Потом отпустило. Пудель смотрел на пульт и понимал, что они с Мальвиной победили. Теперь она может требовать от соседей чего угодно. И, наверное, вознаградит за это своего Артемона. Может быть, даже подарит ему корзину с грязным бельём, если он очень попросит? Да, пожалуй, на таких-то радостях…
Радостях? Внутри что-то ёкнуло. Он представил себе Мальвину за пультом. Которое она, конечно же, займёт. И, конечно же, рано или поздно сделает всё то, о чём он только что думал — сожжёт одних, облучит других, отравит и уморит прочих всех. Скорее рано, чем поздно. Даже если все вокруг сдадутся, покорятся, будут делать то, что она скажет. Она найдёт, к чему придраться, на что обидеться, в чём усмотреть опасность. Она всё равно устроит всеобщую маналулу и гекатомбу. Просто не сможет удержаться.

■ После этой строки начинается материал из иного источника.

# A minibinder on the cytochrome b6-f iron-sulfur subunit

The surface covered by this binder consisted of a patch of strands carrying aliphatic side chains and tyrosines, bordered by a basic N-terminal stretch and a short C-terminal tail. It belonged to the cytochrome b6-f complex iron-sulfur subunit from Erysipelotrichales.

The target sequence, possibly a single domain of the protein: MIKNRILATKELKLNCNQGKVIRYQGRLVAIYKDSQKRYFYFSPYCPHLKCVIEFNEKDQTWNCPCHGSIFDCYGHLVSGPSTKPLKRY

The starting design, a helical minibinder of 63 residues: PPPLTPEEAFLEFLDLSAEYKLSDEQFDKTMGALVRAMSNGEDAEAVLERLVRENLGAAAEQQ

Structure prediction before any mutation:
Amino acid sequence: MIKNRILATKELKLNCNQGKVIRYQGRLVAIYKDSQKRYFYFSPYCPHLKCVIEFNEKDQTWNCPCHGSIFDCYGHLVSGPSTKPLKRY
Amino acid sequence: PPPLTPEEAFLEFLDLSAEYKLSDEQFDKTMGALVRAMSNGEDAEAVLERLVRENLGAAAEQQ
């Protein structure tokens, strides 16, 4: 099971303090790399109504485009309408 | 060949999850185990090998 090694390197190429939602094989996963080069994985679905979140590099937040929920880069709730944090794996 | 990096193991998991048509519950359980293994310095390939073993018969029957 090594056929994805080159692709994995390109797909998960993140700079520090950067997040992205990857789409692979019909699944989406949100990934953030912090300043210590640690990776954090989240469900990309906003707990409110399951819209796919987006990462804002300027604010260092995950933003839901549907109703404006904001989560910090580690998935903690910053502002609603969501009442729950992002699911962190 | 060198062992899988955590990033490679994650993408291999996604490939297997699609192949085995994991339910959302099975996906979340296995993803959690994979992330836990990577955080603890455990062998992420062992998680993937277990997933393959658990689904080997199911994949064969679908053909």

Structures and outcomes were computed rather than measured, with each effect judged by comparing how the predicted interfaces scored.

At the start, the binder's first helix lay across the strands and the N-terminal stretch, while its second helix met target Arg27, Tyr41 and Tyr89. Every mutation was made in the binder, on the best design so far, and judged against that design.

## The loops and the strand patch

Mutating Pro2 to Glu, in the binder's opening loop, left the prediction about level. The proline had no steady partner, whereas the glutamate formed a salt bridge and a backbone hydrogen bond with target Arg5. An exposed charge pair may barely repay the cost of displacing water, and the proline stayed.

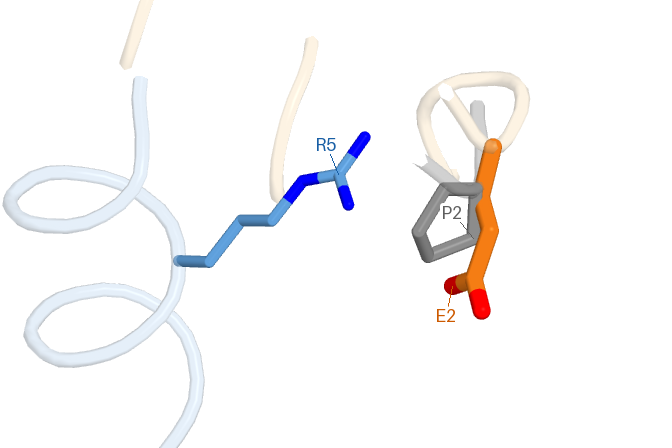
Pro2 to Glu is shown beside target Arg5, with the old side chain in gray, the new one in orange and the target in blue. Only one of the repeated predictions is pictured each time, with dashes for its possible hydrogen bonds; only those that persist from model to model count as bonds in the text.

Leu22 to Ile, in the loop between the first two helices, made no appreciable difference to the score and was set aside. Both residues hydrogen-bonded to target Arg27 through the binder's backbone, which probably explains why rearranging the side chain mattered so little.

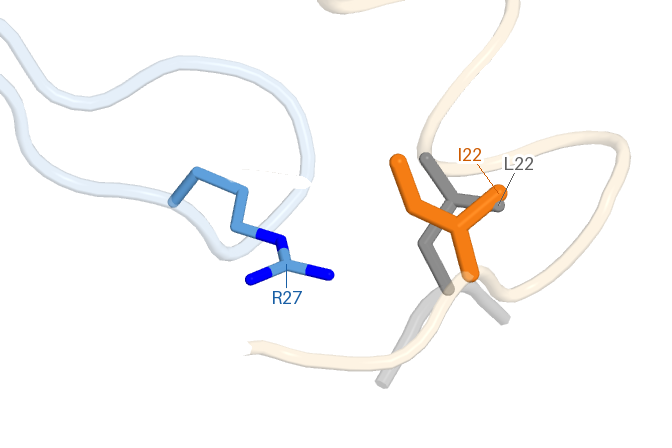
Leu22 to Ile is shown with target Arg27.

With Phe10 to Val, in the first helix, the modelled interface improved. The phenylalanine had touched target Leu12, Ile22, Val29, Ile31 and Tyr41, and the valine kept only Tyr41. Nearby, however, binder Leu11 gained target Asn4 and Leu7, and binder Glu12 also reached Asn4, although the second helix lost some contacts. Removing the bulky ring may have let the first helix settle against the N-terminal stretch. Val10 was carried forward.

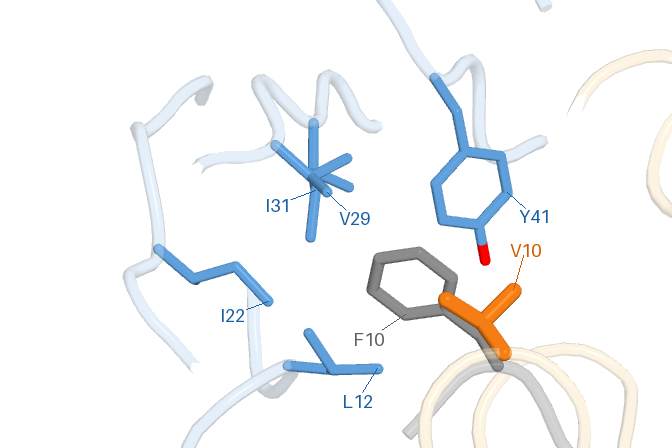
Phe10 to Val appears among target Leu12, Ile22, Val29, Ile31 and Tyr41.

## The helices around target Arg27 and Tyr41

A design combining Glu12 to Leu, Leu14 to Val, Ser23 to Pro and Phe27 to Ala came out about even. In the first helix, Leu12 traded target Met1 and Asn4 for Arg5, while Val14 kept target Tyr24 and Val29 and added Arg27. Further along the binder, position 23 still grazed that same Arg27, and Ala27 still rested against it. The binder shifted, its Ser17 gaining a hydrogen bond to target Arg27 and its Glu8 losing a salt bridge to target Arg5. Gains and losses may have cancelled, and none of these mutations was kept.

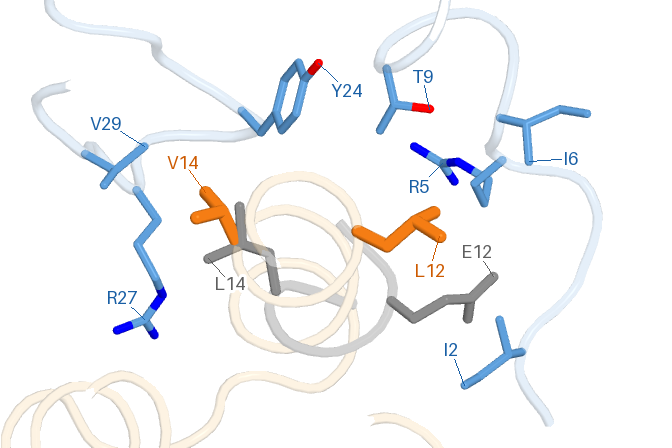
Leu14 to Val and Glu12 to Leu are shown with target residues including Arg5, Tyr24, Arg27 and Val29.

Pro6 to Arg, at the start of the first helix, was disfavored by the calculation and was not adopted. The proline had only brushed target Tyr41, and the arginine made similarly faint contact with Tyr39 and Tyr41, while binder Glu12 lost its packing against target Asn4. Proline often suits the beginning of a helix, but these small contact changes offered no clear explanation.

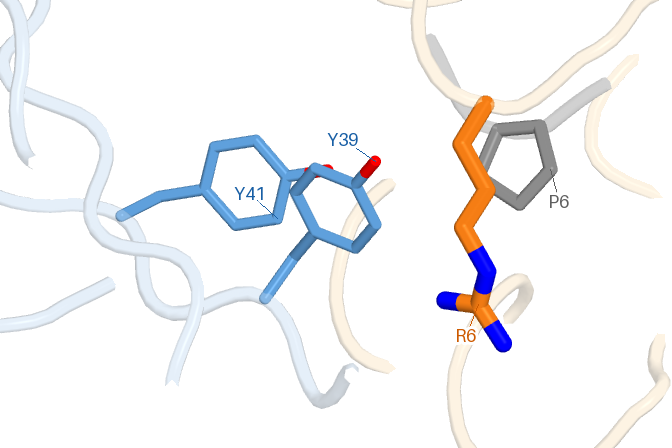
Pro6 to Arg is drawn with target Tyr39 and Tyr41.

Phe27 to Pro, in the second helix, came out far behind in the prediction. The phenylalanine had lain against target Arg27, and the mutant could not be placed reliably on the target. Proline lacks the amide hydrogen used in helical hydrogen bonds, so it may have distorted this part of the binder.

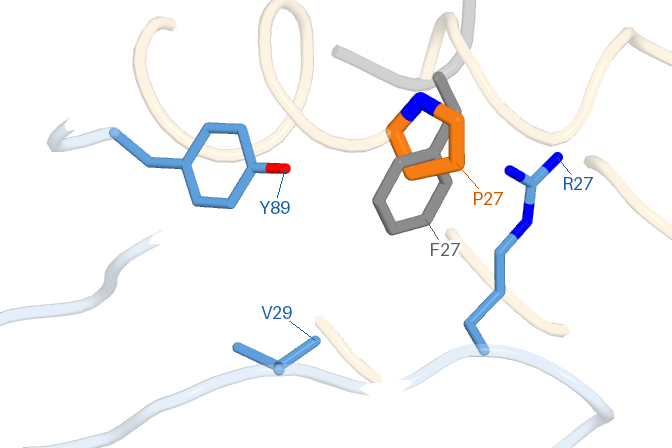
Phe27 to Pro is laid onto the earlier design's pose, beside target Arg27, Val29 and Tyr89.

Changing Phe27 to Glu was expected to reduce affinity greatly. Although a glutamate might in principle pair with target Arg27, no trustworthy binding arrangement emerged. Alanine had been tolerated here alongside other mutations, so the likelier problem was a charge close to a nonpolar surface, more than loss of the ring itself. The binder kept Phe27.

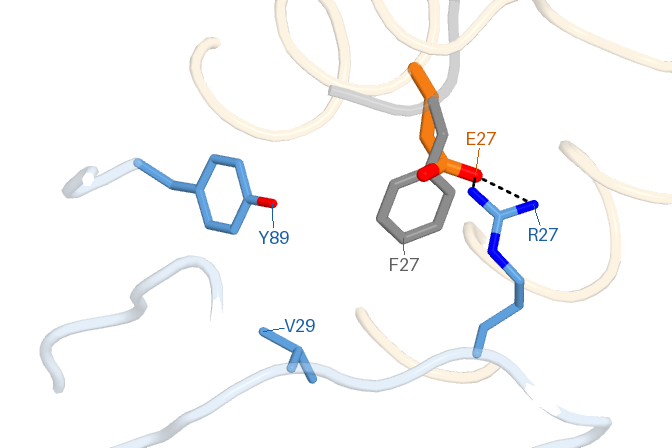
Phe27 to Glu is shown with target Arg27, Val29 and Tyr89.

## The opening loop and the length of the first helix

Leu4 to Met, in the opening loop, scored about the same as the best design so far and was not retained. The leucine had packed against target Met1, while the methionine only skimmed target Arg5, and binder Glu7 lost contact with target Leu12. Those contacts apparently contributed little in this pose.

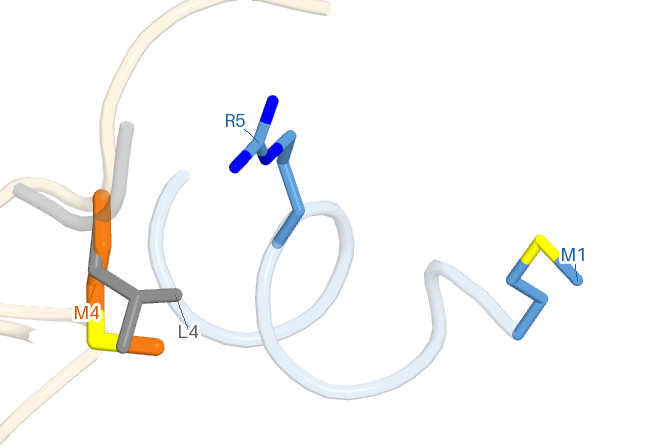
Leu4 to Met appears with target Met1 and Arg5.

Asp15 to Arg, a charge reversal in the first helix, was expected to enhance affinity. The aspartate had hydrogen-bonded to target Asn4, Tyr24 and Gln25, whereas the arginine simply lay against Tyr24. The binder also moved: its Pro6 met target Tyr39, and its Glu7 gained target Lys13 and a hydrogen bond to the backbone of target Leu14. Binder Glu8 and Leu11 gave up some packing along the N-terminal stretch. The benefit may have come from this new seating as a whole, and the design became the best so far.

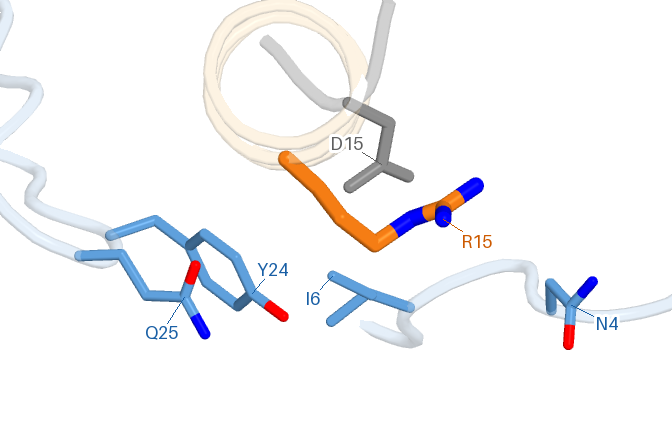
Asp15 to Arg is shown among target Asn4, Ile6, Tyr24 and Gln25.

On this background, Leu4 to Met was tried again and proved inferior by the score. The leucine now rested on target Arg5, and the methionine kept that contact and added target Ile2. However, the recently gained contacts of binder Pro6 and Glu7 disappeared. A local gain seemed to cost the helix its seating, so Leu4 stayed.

А главное — Артемон не хотел об этом думать, но мысль докручивалась уже сама — она и после этого не успокоится. Она всё равно будет недовольна и будет всех ненавидеть. Пока на Земле вообще остаётся кто-то живой. И даже если не останется никого живого, и даже если каждого она убьёт сама лично. Она будет страдать из-за того, что мало их наказала.
Пуделя передёрнуло.
— Хотите немедленно прервать дежурство? — возникла в голове чужая мысль. — Срочный вызов?
— Типа того, — пробормотал пёс, поспешно покидая кресло.
Минут через двадцать он снова был в комнатке со скелетами. Впрочем, их-то как раз и не осталось — второй тоже рассыпался в прах, когда Артемон, вылазя из люка, его случайно задел.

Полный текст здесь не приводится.